Manchester.gov.uk, NHSinform.scot, agriculture.gov.ie, Croydon.gov.uk, ouh.nhs.uk, legislation.qld.gov.au, the list goes on.
The afflicted pages ran a Javascript-powered Monero miner from Coinhive, the very one which has been implicated in numerous similar incidents. Coinhive, which takes a 30 per cent cut of anything mined using unmodified versions of its plugin, officially discourages embedding their miner in websites without informing users up front that it may take a (sometimes significant) slice of their computers’ processing power. But unscrupulous cybercriminals have used it to run Monero-generating botnets that in theory always turn a profit because there’s no real overhead and they’re not paying for the electricity used. Offloading those costs to random web users by injecting miners into other peoples’ websites, an attack called cryptojacking, has quickly become widespread and prior attacks are estimated to have generated hundreds of thousands in profits for hackers.

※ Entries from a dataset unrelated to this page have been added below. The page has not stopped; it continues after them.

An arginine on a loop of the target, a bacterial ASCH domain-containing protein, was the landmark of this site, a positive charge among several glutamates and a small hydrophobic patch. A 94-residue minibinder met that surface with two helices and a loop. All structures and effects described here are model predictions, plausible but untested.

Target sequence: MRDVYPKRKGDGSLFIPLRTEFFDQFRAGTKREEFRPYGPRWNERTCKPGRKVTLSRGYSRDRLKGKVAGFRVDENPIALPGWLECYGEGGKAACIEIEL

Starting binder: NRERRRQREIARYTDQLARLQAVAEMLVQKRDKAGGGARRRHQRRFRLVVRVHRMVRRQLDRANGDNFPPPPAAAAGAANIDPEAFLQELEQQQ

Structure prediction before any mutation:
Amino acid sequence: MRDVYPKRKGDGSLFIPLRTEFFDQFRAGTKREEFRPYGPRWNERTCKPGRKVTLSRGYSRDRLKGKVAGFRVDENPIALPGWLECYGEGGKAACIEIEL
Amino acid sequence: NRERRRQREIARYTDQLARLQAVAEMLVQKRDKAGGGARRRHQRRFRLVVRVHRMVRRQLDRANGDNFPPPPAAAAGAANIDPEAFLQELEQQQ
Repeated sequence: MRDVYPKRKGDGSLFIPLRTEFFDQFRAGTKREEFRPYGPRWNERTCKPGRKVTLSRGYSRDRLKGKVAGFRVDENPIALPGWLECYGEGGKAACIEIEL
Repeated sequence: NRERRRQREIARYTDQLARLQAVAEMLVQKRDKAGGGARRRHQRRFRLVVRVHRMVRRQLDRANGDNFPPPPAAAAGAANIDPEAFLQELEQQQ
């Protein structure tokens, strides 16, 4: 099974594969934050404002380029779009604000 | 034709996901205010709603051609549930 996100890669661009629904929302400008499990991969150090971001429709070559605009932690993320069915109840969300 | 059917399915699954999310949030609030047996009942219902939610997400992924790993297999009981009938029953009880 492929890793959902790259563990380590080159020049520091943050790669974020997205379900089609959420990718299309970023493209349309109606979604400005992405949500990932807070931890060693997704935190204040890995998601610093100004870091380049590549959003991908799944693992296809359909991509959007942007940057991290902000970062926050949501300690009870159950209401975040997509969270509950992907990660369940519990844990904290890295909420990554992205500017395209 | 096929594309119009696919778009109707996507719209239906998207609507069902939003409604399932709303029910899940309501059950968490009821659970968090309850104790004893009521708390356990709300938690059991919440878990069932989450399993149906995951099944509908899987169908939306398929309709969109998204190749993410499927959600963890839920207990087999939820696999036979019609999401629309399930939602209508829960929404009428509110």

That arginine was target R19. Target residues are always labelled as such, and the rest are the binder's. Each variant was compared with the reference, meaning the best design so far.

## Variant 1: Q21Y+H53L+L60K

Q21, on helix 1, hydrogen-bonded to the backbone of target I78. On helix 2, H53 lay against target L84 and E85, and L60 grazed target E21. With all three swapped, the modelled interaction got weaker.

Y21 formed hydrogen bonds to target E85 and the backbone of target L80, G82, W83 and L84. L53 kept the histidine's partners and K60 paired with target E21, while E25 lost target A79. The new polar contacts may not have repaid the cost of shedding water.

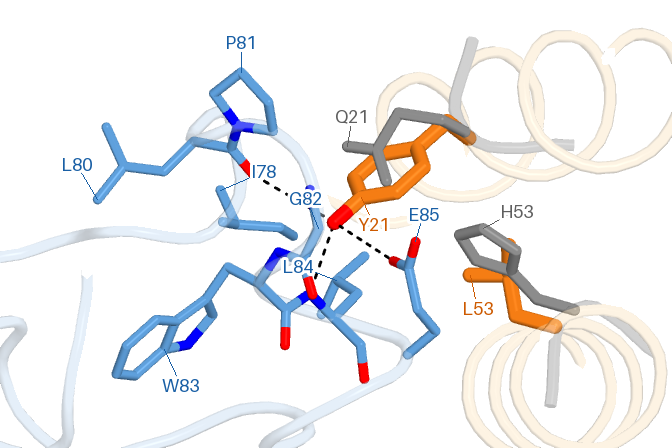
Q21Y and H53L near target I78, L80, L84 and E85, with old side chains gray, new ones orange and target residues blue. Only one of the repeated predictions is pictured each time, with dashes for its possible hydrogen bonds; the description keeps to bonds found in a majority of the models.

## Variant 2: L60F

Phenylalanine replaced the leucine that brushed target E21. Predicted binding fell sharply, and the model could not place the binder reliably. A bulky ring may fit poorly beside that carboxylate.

“The injected mining code was obfuscated, but when converted from hexadecimal back to ASCII it spelled out the necessary magic to summon Coinhive’s stealthy JavaScript miner to the page,” the Register reported.
The price of XMR, Monero’s token, peaked at nearly $US500 ($640) earlier this month but has since fallen back down to around $US240 ($307), according to sites which track the prices of cryptocurrency.
“Texthelp has in place continuous automated security tests for Browsealoud, and these detected the modified file and as a result the product was taken offline,” Texthelp chief technology officer Martin McKay said in a statement. The company added that “This was a criminal act and a thorough investigation is currently underway” by an independent security company.